Tory conference: National Living Wage to rise to £10.50, says chancellor
The chancellor says it will be £10.50 an hour by 2024, with a lower age threshold – down from 25 to…
Chancellor Sajid Javid has pledged to raise the National Living Wage to £10.50 within the next five years.
He will also lower the age threshold for those who qualify from 25 to 21.
Speaking to a packed hall at the Tory Party Conference, Mr Javid said the policy would “help the next generation of go-getters to get ahead”.
The current rate for over 25s is £8.21 – but the Living Wage Foundation says it should already be £9 across the UK and £10.55 for those in London.
Earlier this year, Labour pledged to raise the National Living Wage to £10 an hour in 2020 and to include all workers under 18 – who currently get a minimum wage of £4.35.
Mr Javid also confirmed £25bn for road projects, £220m for bus improvements and £5bn for digital infrastructure in his speech, along with extra funding for youth services.
The Tories have made a raft of spending announcements so far at their party conference in Manchester.
But the conference has been overshadowed by allegations that Boris Johnson squeezed the thigh of a journalist during a lunch in 1999 – which the prime minister denies.

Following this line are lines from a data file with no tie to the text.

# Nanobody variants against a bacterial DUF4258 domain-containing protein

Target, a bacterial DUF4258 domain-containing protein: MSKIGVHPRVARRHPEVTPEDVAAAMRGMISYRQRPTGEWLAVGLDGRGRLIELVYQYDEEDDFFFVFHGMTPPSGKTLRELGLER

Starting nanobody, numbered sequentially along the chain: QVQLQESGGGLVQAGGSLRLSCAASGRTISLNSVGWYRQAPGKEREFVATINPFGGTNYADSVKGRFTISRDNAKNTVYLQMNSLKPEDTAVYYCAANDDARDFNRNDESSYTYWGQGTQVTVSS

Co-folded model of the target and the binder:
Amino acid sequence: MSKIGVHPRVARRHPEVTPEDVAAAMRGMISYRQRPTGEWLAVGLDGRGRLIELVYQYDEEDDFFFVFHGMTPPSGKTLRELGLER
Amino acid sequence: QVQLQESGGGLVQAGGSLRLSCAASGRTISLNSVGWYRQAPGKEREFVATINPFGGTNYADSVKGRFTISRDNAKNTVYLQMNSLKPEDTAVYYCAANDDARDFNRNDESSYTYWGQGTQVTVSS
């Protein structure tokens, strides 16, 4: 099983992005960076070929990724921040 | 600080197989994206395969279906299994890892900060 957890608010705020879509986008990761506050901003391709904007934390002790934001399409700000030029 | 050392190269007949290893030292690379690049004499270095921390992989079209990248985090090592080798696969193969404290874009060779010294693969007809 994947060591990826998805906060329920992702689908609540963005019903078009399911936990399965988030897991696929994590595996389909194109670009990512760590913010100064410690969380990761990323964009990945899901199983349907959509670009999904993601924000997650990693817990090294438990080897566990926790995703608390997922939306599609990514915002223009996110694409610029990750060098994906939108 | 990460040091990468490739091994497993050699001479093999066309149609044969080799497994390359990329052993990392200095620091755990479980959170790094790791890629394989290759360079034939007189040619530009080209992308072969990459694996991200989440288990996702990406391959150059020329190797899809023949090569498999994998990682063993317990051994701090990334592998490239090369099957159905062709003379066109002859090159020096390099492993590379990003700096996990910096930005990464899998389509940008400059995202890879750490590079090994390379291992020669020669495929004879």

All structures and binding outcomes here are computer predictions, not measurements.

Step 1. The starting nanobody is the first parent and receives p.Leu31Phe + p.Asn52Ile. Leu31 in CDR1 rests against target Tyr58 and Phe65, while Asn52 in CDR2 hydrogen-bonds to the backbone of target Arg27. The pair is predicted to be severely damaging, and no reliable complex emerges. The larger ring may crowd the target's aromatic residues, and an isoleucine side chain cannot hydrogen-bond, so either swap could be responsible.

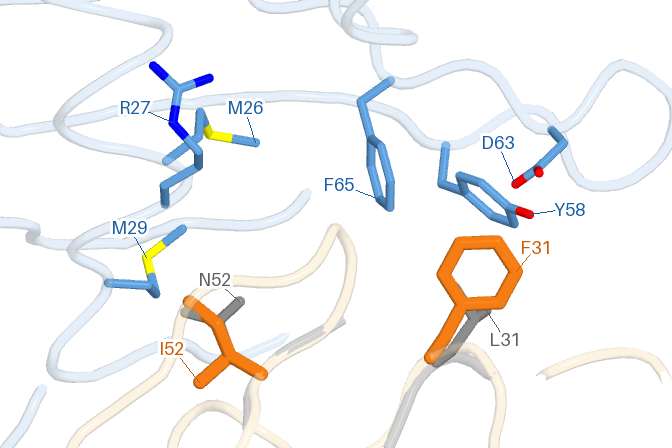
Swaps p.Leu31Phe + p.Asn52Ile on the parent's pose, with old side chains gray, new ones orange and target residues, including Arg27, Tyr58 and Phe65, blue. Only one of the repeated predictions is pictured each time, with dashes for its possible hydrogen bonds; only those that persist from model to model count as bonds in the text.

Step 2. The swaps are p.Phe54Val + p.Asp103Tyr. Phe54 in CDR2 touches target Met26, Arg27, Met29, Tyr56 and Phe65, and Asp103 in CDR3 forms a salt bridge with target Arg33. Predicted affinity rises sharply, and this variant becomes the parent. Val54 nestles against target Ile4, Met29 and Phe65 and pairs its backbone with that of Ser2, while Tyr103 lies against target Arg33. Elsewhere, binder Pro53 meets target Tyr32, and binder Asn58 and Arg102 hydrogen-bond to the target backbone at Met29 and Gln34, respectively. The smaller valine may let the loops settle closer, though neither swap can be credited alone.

Charlotte Edwardes made the claims in a column in the Sunday Times, and said the PM did the same to another woman in the room.
The BBC’s Laura Kuenssberg said a rumour had been circulating at the conference the other woman was journalist Mary Wakefield – the wife of the PM’s chief adviser Dominic Cummings – but she released a statement saying “nothing like this ever happened to me”.
‘Party of labour’
With the prime minister looking on from the audience, Mr Javid told his party the living wage pledge would make the UK “the first major economy in the world to end low pay altogether”.
And he said cutting the threshold to 21 would “reward the hard work of all millennials”.
“The hard work of the British people really is paying off,” he said.
“It’s clear it’s the Conservatives who are the real party of labour – we are the workers’ party.”
Business groups sounded a note of caution about the potential effects of the policy.
Director general of the British Chambers of Commerce Dr Adam Marshall called it”laudable”, but warned it needed to be based “clear economic evidence, with ample time for businesses to adjust to any changes”.
The CEO of the British Retail Consortium, Helen Dickinson, said there was “nothing wrong with targeting higher wages”, but “all of this adds to the cumulative pressures you have seen take their toll on the retail sector.”
And the director general of the CBI, Dame Carolyn Fairbairn, added: “Increasing productivity is the only way to sustainable pay rises.”
What other pledges did the chancellor make?
Other pledges made by the chancellor included:
- Confirming provisional pledges made by his predecessor for £25bn to upgrade England’s road network
- Funding of £220m to improve bus networks
- A £5bn boost to digital infrastructure, with an ambition to connect the hardest-to-reach 20% of the country – upping the earlier target of 10%
He also confirmed £500m for youth services.
The Youth Investment Fund will be focused on building up to 60 new centres and refurbishing 360 old ones so that young people have “somewhere to go, something to do and someone to talk to”.
However, funding for youth services has fallen in real terms from more than £870m in 2011/12 to £352m in 2017/18 – meaning the pledge still does not return spending to the level of eight years ago.
‘It’s a matter of days’
Mr Javid also reiterated his government’s position of leaving the EU on 31 October, echoing the conference slogan of “Get Brexit Done”.
“We are leaving the European Union,” he said. “It’s not a matter of if, it’s a matter of days – 31 days, deal, or no deal.”
Earlier, in an interview with BBC Radio 4’s Today programme, he said the government had been working on “mitigations” which would allow it “to deal with many of the disruptions” of a no-deal.
He also promised “a significant economic policy response” in such circumstances.
The BBC’s Norman Smith said that could mean tax cuts to help ease the potential impact.